STJD denuncia Lucca, Roth e dirigentes por reclamações a árbitros

São Paulo, SP

02-11-2016 20:18:33

A Procuradoria do Superior Tribunal de Justiça Desportiva (STJD) acatou o pedido da Associação Nacional dos Árbitros de Futebol (Anaf) e denunciou o atacante Lucca, do Corinthians, o técnico Celso Roth, do Internacional, o presidente do Atlético-MG Daniel Nepomuceno e o diretor de futebol do Coritiba Alex Brasil por causa de reclamações contra a arbitragem.

A decisão do STJD foi tomada com base em uma solicitação formal da Anaf, feita no dia 27 de outubro, que pedia punição a jogadores, dirigentes e ao treinador Celso Roth por causa de declarações consideradas ofensivas dirigidas aos árbitros.

 

Lucca treinou entre os titulares e é o favorito, mas Gustavo ainda briga para ser titular (Foto: Djalma Vassão/Gazeta Press)
Lucca pode pegar de um a seis jogos de gancho por críticas à arbitragem no duelo contra o Flamengo (Foto: Djalma Vassão/Gazeta Press)

 

“A Anaf, que representa os árbitros, entende que as condutas perpetradas foram contrárias a disciplina e a ética desportiva, deixando claro, que os árbitros são idôneos e não tem a intenção de favorecer ou até mesmo a prejudicar qualquer agremiação na disputa do referido certame, houve acusações, ofensas, desrespeito e insinuações infundadas, que afrontam sobremaneira os artigos do CBJD”, escreveu a entidade em documento enviado ao STJD.

A Anaf também pediu sanções contra os mandatários do Palmeiras, Paulo Nobre, do Fluminense, Peter Siemsen, e do Figueirense, Wilfredo Brillinger, além de Diego Souza, meio-campista do Sport. O STJD, entretanto, não abriu denúncia para estes nomes por considerar que todos eles já foram julgados anteriormente por criticar a arbitragem.
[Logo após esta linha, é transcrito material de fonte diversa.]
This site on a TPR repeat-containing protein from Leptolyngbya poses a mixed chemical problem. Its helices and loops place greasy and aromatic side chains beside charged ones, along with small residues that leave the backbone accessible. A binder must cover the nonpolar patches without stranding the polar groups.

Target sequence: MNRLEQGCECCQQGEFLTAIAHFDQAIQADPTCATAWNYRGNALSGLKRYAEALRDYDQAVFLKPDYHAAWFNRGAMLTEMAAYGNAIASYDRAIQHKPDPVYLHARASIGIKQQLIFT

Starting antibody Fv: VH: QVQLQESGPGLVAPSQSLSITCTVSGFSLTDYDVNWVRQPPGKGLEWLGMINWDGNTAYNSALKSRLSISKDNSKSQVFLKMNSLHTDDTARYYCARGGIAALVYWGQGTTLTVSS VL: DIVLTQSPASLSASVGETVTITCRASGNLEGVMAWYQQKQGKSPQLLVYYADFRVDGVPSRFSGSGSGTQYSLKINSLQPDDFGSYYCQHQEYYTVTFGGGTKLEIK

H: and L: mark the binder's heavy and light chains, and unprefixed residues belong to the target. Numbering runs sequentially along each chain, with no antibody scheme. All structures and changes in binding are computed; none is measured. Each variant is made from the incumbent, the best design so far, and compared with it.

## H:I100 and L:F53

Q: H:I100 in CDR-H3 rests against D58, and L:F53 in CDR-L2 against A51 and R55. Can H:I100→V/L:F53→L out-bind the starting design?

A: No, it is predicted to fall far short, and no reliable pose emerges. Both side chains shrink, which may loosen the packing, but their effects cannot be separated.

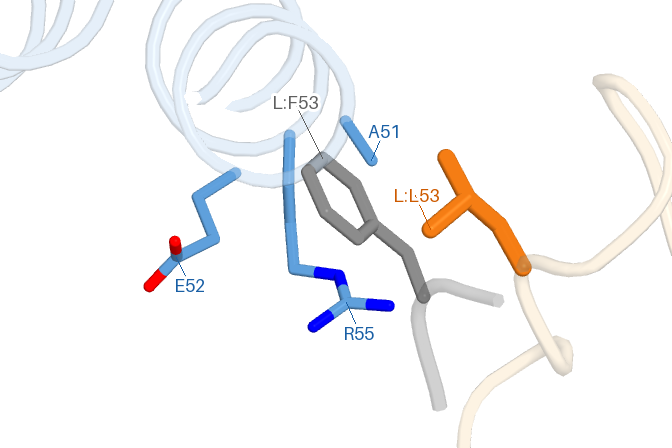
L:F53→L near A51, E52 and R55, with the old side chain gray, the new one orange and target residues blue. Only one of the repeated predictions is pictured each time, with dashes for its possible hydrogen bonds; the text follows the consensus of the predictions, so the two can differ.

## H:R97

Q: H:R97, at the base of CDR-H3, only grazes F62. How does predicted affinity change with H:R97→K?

Lucca, Celso Roth, Daniel Nepomuceno e Alex Brasil foram enquadrados no artigo 258 do Código Brasileiro de Justiça Desportiva (CBJD), referente a conduta contrária à disciplina ou à ética esportiva. Em caso de condenação, a pena varia de um a seis jogos de suspensão para Lucca e Roth e de 15 a 180 dias para Nepomuceno e Brasil. O julgamento ainda não tem data marcada.